Mi regreso como un funesto pájaro de mal agüero a estas regiones es acompañado por Høstkveld, una ilustración de nuestro ya hartamente conocido Theodor Kittelsen.

Anónimo dijo...

Jejeje, que prejuicioso...

"¿O será la noción del karma una terrible realidad y, como todo parece indicarlo, yo he sido un político o un abogado en mi vida precedente?"

Nunca se me habria pasado por la cabeza, pensarme como lo hace usted... le felicito y le admiro (sin animos de sonar suicida), por que aun en mi juventud (a veces vejez mental), no me eh detenido a pensar profundamente mas que lo que demora un suspiro, desde que el trato social, me ha blandecido y fortalecido en maneras opuestas de mi ser.

Me gustaria agregar algo mas, no sobre el escrito anterior, si no mas bien, sobre sus oscuras composiciones, a veces tributos a los "maestros" ya fallecidos, y en otras a la soledad tal vez como atavio, otrora como una belleza que acerca a la perfeccion(Si es que tal palabra de "exagerado" significado la considerara como los demas lo han hecho), y que despierta en mi, lo que pocas noches al año sucede, pero que al tiempo, calma, a la espera de que nuevas "revoluciones" se presenten.
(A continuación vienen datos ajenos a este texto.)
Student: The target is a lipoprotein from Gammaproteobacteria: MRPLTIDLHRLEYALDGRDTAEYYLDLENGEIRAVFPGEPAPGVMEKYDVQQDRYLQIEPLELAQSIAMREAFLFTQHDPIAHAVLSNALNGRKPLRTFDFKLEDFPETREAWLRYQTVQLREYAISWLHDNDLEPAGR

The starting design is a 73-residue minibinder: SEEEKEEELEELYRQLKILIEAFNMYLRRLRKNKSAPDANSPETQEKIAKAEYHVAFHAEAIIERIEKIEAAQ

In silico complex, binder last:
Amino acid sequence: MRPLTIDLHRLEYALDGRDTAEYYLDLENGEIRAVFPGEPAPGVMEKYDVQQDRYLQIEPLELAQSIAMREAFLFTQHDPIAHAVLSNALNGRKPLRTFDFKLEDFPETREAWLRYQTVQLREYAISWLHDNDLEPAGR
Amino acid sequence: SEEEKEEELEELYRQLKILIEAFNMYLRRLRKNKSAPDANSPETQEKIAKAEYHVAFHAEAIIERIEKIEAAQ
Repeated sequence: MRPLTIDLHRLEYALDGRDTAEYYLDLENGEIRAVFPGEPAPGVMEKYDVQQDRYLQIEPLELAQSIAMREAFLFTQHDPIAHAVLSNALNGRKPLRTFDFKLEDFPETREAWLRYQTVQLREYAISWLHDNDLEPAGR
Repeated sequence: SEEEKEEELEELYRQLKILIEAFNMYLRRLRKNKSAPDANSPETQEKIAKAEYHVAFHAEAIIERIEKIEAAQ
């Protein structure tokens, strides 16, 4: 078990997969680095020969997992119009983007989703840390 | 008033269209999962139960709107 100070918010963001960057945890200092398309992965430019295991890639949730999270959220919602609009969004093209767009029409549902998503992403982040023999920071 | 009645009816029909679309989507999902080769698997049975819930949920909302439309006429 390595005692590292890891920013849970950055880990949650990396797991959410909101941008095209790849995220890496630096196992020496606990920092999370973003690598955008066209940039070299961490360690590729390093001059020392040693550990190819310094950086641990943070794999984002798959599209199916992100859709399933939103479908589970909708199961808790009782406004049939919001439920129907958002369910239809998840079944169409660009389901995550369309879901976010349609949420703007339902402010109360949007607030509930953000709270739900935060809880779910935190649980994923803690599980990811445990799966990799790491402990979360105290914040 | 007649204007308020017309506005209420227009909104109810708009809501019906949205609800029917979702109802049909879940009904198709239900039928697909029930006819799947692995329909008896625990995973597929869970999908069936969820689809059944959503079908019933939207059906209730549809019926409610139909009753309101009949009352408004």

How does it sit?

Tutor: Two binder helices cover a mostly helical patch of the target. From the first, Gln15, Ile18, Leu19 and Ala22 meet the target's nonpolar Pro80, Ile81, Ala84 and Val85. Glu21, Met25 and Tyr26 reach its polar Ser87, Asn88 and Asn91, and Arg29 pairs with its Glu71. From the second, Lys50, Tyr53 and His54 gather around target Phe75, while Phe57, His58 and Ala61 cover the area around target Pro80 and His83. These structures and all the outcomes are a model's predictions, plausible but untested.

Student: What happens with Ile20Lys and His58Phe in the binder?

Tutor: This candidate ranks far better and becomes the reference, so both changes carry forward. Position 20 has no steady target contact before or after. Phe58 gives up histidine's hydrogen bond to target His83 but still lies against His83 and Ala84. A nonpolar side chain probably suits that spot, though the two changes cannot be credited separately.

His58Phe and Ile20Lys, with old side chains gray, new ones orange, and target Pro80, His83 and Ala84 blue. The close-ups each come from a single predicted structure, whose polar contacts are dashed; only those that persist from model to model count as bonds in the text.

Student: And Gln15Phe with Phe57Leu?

En fin, saludos demonio desde las heladas tierras de los andes... Colombia

E. dijo...

En realidad, no se trata de una frase prejuiciosa, sino de la inevitable conclusión de alguien que vivió en la Argentina desde el 83 en adelante. Quizás en otros países esas profesiones tengan connotaciones distintas, pero acá son manifiesta representación de una realidad unívoca.

Gracias por sus palabras. Éste será un año de grandes revoluciones, todo lo anterior está llamado a desaparecer.

Anónimo dijo...

Para tus mil adjetivos que no dicen nada, se resume en una palabra:
mierdasicótica...

Amén

E. dijo...

Pero eso no es una palabra, son dos pegadas. Y encima una de las dos es un adjetivo: predique con el ejemplo, cristiano.

De paso, todos los adjetivos dicen algo, los míos y los de cualquiera... salvo para los que no tienen nada en la cabeza. Los adjetivos son como las terceras en la música: pretender que su abundancia no añade nada sino que resta es propio de pedantes prosaicos y de literatos pusilánimes, obedientes a las reglas académicas de los profesores mediocres en vez de al ejemplo de los genios como Quevedo, Huysmans o Lovecraft.